If you and your child’s other parent are ending your romantic relationship, it may be time to think about keeping in touch with your child via electronic means during the times when they’re residing with your co-parent. This arrangement is commonly referred to as virtual visitation.
Depending on your child’s age, developmental capacity and social tendencies, they may genuinely benefit from speaking to you on the phone, chatting with you on Zoom, hearing you read recorded bedtime stories or even receiving postal letters from you in the mail. By setting expectations for virtual visitation in your child’s parenting plan, you can better ensure that your relationship remains strong, healthy and connected even when you’re apart.

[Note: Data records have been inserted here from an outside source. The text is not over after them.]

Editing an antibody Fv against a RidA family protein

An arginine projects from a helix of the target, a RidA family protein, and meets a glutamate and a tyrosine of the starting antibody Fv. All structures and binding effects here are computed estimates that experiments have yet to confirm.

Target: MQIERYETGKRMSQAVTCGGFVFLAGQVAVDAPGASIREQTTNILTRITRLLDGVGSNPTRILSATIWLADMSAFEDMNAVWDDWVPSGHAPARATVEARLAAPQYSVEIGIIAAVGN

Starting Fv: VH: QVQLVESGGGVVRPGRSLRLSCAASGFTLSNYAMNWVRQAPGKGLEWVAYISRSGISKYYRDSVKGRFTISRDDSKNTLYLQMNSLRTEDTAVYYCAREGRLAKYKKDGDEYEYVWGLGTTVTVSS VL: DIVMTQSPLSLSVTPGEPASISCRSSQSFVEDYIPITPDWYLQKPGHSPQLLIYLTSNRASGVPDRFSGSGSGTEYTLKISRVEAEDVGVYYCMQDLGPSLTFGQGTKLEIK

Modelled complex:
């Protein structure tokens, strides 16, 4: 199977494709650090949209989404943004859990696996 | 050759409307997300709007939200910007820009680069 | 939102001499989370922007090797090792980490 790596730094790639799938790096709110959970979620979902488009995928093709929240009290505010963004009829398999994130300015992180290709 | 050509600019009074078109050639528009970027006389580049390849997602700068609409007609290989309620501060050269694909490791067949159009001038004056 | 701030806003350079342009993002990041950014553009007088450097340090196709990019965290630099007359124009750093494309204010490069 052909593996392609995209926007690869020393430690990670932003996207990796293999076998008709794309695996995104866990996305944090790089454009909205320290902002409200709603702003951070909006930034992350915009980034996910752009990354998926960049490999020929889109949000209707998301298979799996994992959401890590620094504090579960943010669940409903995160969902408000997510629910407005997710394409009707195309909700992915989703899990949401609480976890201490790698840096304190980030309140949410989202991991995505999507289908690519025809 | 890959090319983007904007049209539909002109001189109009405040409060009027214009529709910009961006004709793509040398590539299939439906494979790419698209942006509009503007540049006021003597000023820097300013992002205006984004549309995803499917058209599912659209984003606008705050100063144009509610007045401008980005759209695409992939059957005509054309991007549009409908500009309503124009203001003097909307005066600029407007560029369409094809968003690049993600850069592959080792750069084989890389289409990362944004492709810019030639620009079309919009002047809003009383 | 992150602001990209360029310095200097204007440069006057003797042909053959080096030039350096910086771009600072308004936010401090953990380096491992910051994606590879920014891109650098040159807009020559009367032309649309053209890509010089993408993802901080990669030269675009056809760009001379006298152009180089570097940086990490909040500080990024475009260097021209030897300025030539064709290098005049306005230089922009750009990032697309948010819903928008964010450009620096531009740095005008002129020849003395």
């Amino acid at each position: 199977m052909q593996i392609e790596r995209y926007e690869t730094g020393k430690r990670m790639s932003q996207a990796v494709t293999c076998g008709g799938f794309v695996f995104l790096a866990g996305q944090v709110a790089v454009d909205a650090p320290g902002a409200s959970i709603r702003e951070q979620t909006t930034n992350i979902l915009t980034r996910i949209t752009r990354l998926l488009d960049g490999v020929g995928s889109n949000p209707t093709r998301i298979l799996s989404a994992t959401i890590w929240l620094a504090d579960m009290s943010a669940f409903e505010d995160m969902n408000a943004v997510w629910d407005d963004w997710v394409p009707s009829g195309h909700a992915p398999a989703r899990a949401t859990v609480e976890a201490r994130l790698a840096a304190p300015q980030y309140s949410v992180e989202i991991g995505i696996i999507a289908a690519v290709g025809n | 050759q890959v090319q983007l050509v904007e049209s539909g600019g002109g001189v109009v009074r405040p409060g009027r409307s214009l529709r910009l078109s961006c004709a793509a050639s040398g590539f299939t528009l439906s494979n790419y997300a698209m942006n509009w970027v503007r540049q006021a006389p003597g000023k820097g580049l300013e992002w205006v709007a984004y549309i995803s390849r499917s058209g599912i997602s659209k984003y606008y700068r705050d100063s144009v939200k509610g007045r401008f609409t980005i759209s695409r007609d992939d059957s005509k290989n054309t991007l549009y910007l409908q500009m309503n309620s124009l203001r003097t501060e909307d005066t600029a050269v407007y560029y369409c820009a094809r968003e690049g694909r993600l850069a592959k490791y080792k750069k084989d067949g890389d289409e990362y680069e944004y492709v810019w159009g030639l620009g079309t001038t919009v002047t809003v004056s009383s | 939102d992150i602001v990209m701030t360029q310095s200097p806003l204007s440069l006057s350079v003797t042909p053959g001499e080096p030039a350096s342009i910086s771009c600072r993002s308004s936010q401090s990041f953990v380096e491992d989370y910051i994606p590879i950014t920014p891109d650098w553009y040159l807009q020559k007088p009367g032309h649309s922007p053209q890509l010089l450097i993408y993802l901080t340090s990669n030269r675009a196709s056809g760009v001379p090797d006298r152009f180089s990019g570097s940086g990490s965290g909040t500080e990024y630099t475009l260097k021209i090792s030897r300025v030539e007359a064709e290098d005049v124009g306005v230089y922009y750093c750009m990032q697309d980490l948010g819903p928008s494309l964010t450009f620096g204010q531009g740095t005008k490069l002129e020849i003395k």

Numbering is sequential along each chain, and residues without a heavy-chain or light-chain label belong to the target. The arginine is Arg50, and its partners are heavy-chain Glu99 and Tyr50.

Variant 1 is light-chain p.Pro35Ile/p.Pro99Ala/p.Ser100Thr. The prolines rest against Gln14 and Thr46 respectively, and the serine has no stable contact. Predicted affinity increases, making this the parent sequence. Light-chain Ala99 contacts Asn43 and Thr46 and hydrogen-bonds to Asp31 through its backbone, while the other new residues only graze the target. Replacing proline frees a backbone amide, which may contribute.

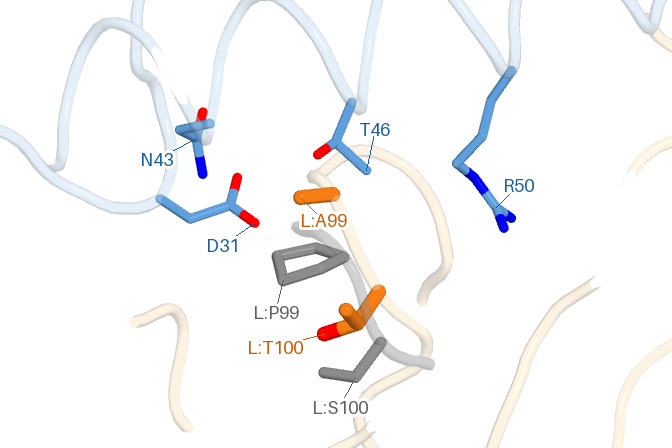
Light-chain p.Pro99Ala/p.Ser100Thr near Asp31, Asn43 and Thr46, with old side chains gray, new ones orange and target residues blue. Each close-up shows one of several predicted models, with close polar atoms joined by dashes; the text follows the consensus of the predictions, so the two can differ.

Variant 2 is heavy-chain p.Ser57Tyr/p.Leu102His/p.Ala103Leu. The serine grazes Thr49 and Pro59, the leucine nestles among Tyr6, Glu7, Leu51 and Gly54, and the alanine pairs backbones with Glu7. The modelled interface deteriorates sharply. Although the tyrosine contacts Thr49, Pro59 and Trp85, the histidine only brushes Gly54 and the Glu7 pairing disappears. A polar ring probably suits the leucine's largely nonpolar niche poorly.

No two families operate in the exact same ways. Therefore, you shouldn’t be afraid to take your family’s unique needs into consideration when crafting your child’s parenting plan. If your child would be best served by speaking with both of their parents every day and both you and your co-parent will gladly embrace this opportunity, craft virtual visitation provisions accordingly. Similarly, if your child and their other parent just need to be in touch weekly to make their relationship work effectively, you can craft terms that reflect this reality.
No matter how you approach the issue of virtual visitation in your child’s parenting plan, craft the terms in question in ways that are clear, flexible enough to allow “life to happen,” sustainable and realistic. Should you have any questions about how to approach this undertaking, don’t hesitate to seek legal guidance at any time.